The graph of the function is a curve in the xy-plane. But the question arises: which curves in the xy-plane are graphs of functions? This is answered by the following test.

**Vertical Line Test**. A curve in the xy-plane is the graph of a function of `x` if and only if no vertical line intersects the curve more than once.

Graphical representation allows us easily to determine whether curve is function.

Consider graph of the function `y^2+x^2=4`. It is a cirlcle with radius 2. Clearly it is not a function.

To see why it is so express `y` in terms of `x`: `y^2=4-x^2` or `y=+-sqrt(4-x^2)`. Because of `+-` we have two values of `y` for every value of `x`. Also as can be seen from graph function fails vertical line test.

**Parametric representation of the function.**

Parametric representation is slightly changed form of representing function by formula.

When we define function by formula we use following record `y=f(x)` where `f` is some formula.

But often it is more convenient to represent function using two functions and parameter.
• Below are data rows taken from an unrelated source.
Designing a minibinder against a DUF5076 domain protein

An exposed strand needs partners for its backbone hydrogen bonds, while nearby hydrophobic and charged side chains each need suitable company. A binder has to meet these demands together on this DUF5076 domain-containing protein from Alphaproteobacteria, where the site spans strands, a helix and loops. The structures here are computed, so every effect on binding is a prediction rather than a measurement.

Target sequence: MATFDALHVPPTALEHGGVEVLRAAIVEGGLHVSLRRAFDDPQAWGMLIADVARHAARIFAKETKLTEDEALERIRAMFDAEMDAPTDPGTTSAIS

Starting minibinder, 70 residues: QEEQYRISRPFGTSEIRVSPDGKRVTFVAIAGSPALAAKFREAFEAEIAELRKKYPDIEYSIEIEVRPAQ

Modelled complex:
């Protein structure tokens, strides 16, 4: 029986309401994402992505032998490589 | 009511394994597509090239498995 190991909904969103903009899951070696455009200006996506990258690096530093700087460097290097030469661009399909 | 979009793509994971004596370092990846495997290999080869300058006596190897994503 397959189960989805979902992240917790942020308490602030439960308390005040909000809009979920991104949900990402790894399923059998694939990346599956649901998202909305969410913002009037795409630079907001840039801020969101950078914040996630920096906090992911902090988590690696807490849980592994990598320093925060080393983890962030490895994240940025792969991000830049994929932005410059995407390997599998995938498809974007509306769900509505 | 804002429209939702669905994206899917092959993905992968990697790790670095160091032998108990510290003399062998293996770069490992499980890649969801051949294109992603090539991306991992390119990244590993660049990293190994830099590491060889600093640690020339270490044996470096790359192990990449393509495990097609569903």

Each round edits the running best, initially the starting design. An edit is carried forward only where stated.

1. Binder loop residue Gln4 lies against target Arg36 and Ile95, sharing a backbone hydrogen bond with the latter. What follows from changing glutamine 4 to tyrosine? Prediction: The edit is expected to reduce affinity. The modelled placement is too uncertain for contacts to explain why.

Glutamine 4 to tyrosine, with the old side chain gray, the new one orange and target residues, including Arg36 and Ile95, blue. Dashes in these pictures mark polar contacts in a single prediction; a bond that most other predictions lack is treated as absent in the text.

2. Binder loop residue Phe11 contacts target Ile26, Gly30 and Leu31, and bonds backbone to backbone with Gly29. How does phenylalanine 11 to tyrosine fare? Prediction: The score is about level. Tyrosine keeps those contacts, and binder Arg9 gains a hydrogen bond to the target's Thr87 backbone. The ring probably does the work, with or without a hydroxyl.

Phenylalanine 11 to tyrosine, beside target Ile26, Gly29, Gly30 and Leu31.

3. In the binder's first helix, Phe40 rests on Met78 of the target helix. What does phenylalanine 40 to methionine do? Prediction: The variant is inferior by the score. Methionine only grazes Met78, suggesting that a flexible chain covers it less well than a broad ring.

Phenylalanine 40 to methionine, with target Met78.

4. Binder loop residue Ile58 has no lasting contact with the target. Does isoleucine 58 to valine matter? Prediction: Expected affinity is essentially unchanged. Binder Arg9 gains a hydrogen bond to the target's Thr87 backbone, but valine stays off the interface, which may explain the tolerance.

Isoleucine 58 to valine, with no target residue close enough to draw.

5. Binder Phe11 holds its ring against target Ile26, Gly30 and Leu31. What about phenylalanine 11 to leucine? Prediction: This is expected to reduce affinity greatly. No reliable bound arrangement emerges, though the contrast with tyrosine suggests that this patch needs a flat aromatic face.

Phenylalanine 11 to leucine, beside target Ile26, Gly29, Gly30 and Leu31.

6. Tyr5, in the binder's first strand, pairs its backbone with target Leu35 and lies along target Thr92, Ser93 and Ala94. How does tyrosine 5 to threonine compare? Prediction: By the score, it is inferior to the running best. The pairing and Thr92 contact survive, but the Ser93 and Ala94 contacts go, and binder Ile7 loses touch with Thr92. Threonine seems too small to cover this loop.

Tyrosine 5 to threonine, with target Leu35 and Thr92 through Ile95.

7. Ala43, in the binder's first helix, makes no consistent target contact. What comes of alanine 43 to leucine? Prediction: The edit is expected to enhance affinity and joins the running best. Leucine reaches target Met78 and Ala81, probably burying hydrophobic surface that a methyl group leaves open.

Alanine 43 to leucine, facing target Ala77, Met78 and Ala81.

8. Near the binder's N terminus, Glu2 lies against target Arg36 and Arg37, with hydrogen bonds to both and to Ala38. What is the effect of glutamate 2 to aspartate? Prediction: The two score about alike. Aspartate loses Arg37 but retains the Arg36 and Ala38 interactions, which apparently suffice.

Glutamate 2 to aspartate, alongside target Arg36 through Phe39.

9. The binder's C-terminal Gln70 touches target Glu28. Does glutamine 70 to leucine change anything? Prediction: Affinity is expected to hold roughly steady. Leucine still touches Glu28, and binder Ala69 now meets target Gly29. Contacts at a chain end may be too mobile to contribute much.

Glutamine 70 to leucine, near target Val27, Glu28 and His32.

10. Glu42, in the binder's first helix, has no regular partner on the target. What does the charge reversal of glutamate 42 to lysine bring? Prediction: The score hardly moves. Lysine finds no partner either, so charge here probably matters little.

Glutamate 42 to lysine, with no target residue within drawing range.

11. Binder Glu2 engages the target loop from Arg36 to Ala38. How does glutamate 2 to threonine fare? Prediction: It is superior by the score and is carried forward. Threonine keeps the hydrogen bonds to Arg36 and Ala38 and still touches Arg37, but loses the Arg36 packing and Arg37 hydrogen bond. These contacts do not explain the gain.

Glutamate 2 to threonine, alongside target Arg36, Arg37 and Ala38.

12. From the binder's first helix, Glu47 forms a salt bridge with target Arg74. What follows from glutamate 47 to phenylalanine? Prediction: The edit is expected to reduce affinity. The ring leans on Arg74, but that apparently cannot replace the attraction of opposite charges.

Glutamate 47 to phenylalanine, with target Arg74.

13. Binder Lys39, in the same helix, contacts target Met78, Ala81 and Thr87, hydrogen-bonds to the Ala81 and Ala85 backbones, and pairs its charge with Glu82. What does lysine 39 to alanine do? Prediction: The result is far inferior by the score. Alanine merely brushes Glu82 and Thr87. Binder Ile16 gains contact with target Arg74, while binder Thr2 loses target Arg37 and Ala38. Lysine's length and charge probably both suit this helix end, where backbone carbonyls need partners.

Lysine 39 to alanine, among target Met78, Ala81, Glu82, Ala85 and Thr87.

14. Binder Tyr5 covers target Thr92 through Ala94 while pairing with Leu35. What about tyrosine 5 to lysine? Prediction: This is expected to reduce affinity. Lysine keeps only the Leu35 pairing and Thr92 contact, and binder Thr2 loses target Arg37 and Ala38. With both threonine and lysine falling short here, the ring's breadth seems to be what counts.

If we define function as `x=u(t),y=v(t)` then by changing value of `t` (parameter) we can find corresponding pairs of `x` and `y`.
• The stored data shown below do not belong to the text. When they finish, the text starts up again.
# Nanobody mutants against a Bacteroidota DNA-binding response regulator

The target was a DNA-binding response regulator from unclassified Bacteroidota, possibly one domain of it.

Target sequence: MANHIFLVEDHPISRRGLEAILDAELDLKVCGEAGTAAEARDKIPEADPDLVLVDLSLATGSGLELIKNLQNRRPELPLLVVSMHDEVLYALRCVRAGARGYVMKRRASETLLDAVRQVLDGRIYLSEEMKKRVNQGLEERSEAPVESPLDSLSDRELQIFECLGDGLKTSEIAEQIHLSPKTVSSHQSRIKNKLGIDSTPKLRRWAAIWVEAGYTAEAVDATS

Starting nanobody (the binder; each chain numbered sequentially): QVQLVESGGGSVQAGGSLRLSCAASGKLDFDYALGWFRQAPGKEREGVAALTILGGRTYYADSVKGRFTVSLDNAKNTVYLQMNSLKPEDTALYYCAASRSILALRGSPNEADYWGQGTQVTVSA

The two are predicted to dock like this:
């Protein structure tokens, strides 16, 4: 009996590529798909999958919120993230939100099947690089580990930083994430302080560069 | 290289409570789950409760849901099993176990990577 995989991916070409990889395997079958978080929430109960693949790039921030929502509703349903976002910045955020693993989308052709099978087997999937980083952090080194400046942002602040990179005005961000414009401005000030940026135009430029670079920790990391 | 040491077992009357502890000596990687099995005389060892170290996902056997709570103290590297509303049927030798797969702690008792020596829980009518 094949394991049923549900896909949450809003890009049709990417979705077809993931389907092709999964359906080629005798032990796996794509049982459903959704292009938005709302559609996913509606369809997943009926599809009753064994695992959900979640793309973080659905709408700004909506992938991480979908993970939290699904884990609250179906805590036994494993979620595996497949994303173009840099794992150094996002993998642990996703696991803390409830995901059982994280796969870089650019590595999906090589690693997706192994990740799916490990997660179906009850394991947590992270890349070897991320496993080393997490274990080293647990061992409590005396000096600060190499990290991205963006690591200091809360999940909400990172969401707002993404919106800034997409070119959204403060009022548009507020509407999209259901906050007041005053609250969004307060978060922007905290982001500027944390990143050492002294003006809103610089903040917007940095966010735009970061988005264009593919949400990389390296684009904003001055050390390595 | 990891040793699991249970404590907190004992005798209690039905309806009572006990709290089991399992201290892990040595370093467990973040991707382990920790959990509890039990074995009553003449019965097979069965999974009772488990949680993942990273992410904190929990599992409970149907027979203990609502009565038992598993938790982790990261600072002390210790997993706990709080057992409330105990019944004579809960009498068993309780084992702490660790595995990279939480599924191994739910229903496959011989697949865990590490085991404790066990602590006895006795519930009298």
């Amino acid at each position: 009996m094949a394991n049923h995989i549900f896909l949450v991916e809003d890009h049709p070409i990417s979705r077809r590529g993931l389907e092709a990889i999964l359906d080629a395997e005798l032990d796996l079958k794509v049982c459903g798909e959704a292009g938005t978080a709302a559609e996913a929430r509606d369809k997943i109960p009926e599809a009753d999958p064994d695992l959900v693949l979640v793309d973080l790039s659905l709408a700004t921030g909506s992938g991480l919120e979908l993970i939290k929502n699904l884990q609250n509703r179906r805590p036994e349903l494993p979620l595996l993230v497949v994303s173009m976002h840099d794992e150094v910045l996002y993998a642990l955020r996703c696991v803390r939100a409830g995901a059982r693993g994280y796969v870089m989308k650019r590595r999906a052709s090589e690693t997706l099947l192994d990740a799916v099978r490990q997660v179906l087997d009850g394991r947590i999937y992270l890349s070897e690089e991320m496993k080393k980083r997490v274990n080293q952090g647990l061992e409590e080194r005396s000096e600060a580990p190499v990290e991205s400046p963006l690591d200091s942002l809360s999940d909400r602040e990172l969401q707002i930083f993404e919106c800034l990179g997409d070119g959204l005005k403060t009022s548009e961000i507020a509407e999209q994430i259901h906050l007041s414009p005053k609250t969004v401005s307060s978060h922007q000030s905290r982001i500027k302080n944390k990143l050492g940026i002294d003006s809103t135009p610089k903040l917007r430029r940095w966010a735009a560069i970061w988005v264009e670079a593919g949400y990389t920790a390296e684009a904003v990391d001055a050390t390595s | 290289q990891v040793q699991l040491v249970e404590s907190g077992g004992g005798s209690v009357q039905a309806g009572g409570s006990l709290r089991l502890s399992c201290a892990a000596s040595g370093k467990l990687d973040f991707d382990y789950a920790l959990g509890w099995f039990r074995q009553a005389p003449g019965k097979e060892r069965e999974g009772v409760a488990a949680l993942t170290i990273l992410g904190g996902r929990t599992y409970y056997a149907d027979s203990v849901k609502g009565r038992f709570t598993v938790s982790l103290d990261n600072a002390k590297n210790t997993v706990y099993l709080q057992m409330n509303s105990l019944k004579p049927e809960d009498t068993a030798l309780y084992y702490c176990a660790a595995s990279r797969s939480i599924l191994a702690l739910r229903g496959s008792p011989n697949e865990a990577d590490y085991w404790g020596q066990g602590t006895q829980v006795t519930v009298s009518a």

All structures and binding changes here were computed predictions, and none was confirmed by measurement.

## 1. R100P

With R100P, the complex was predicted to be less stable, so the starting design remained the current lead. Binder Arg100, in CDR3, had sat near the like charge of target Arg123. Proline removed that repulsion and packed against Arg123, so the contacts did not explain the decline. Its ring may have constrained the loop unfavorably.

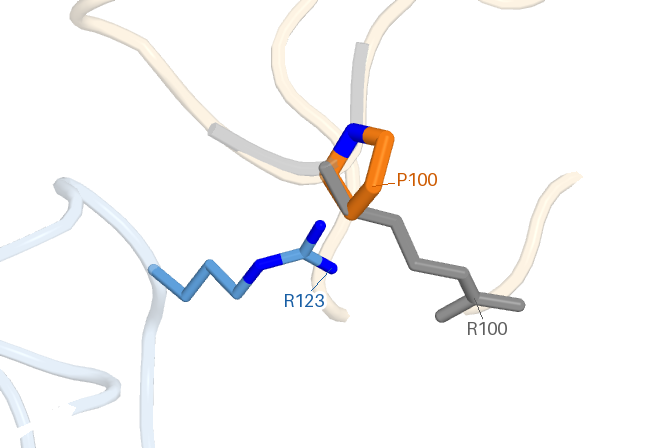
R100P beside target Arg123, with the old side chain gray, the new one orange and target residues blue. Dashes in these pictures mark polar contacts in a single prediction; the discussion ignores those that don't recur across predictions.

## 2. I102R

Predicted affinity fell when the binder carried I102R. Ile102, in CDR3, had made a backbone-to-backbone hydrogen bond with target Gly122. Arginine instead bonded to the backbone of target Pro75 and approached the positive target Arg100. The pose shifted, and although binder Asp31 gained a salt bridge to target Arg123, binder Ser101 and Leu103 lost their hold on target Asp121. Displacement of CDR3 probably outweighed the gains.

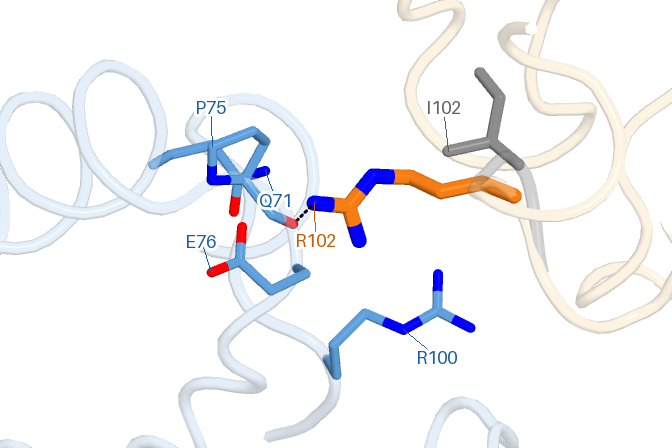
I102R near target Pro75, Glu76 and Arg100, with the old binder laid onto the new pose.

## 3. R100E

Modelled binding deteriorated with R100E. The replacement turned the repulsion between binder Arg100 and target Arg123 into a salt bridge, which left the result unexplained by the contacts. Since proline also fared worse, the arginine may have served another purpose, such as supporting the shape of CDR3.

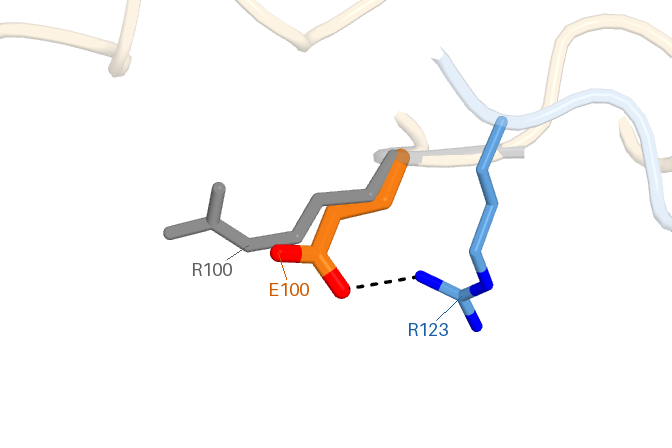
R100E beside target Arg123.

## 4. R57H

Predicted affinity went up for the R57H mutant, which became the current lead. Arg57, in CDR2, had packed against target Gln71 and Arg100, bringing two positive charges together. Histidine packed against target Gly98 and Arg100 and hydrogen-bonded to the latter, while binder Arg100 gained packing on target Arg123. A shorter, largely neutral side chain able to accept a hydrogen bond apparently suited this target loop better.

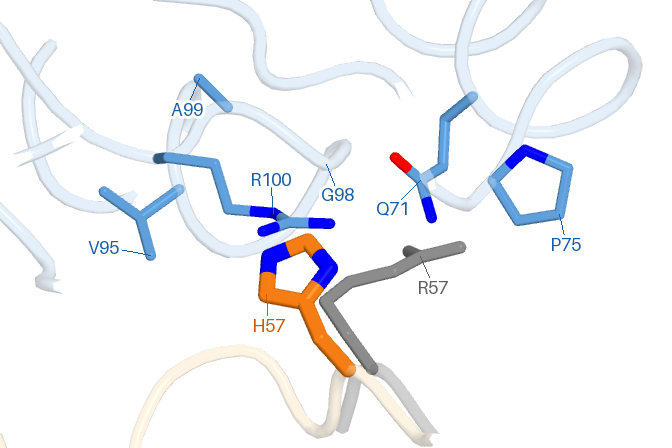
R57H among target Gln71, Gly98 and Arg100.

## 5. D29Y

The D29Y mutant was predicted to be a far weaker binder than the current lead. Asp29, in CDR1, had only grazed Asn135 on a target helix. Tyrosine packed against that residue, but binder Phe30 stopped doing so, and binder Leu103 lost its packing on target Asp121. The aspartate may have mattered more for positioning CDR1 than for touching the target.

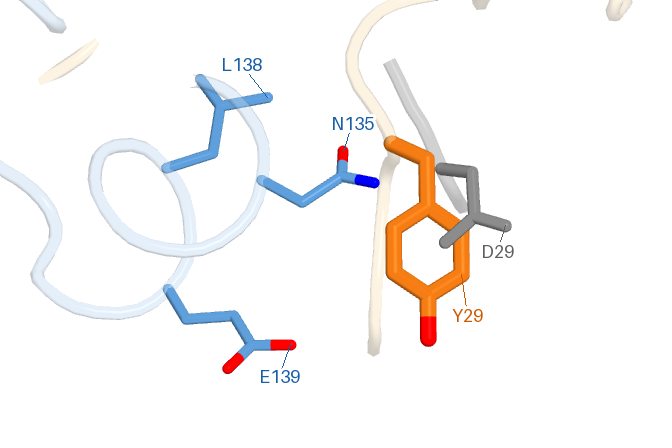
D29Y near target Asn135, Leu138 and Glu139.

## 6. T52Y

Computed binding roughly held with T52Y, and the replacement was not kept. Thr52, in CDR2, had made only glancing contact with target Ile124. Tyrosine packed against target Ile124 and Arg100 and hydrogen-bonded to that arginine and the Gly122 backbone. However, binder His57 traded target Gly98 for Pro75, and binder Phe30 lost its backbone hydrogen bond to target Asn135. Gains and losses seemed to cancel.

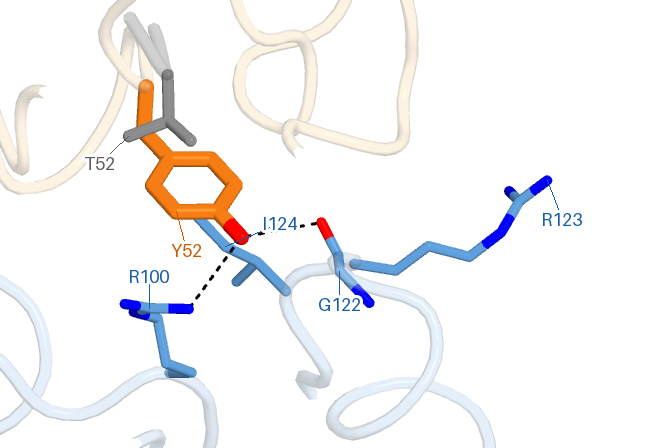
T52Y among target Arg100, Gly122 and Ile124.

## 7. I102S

In general we set some restrictions on `t`. If we require `a<=t<=b` then point `(u(a),v(a))` is called **initial**, point `(u(b),v(b))` is called **terminal**.
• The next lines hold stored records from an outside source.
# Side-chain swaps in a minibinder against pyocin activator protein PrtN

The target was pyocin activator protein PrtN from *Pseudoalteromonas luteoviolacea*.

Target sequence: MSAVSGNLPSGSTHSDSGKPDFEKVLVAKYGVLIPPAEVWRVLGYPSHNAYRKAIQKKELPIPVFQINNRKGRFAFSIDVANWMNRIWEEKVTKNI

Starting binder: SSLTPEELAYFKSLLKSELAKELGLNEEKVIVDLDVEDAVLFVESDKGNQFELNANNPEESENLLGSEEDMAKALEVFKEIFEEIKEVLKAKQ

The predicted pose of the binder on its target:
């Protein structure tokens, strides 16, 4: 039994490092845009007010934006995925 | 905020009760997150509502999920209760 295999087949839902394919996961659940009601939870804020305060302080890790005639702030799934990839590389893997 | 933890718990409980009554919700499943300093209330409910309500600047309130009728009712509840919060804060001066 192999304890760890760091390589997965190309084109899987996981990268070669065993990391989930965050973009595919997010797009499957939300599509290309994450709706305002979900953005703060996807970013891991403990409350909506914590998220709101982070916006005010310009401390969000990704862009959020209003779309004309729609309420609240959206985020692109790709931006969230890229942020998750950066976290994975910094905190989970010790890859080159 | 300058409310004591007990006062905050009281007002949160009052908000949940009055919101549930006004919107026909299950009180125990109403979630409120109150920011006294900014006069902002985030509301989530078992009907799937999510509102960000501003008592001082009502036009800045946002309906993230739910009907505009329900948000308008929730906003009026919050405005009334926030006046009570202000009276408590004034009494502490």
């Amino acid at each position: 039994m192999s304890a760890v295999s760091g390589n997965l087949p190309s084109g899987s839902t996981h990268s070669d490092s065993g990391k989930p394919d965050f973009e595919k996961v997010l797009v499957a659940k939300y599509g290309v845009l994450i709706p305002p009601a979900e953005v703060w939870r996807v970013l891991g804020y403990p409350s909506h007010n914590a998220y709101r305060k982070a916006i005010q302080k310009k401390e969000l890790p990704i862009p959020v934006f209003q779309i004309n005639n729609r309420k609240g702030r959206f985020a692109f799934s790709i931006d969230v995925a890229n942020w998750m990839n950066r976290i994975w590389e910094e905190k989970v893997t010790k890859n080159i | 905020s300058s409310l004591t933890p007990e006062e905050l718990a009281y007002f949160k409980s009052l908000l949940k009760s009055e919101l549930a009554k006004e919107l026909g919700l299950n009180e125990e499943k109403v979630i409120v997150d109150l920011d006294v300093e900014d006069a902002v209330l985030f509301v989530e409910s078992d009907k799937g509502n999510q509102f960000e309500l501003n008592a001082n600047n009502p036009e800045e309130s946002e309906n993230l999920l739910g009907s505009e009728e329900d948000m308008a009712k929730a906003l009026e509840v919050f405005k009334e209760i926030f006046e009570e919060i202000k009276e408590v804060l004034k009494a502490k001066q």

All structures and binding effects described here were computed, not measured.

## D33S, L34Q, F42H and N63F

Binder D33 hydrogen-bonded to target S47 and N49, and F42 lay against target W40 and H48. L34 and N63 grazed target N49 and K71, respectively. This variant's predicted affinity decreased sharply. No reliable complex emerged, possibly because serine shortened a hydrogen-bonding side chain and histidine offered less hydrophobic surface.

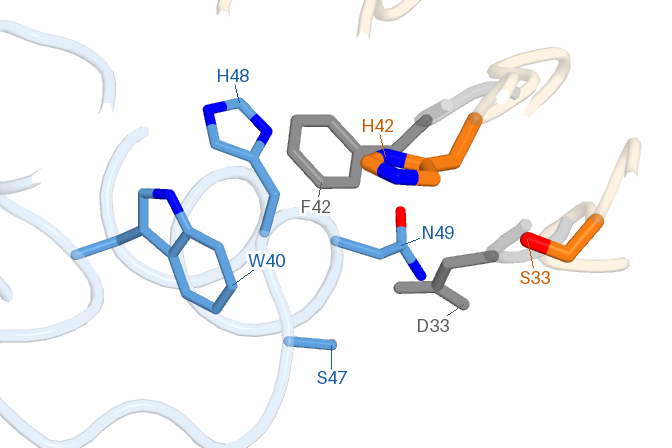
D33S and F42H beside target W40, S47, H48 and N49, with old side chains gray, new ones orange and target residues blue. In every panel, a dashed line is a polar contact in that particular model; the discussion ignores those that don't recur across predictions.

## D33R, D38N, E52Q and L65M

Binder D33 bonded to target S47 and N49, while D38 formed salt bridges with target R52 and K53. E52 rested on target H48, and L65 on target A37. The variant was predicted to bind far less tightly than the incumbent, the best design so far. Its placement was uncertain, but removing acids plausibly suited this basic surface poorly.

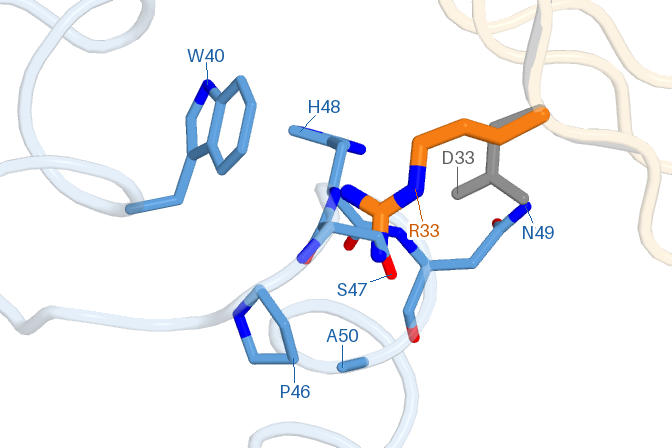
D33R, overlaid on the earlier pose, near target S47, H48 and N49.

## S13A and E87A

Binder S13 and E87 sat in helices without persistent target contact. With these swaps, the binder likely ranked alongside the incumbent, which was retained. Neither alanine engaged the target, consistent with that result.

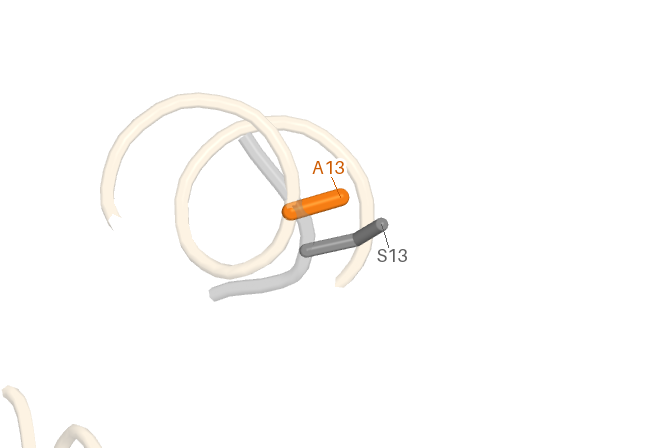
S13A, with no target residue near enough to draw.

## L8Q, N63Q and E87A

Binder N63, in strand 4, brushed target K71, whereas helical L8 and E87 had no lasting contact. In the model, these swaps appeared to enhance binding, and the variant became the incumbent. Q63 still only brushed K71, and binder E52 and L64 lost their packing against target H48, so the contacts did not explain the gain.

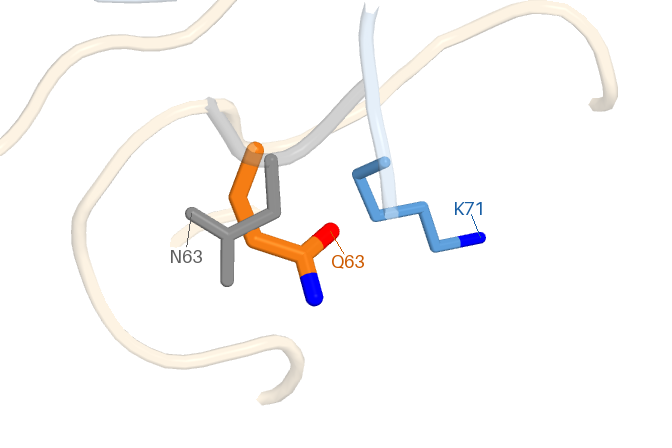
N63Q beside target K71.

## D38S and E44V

In some cases (but not always) it is possible to eliminate paremeter `t` and obtain standard representation of `y` as function of `x` (or `x` as a function of `y`).

Also, note that parametric equations can generate curve that are not functions.

**Example 7**. Draw graph of the function `x=t^3+1,y=t^2-1`, `-2<=t<=2`.

Let's find a couple of points that correspond to different value of `t`.

`t` | `x` | `y` |

-2 | `(-2)^3+1=-7` | `(-2)^2-1=3` |

-1 | `(-1)^3+1=0` | `(-1)^2-1=0` |

0 | `0^3+1=1` | `0^2-1=-1` |

1 | `1^3+1=2` | `1^2-1=0` |

2 | `2^3+1=9` | `2^2-1=3` |

Graph of this function is shown to the right.

Note, that in this case we can eliminate parameter `t`: from first equation `t=(x-1)^(1/3)`, plugging this equation for `t` in second equation gives `y=(x-1)^(2/3)-1`.

**Example 8**. Draw function `x=t^2+t,y=t^3-t^2`, `-2<=t<=2`.

Let's find a couple of points that correspond to different values of `t`.

`t` | `x` | `y` |

-2 | `(-2)^2+(-2)=2` | `(-2)^3-(-2)^2=-12` |

-1 | `(-1)^2+(-1)=0` | `(-1)^3-(-1)^2=-2` |

0 | `0^2+0=0` | `0^3-0^2=0` |

1 | `1^2+1=2` | `1^3-1^2=0` |

2 | `2^2+2=6` | `2^3-2^2=4` |

Note, that this is not a function because it fails vertical line test. Also it is very hard to eliminate parameter `t`.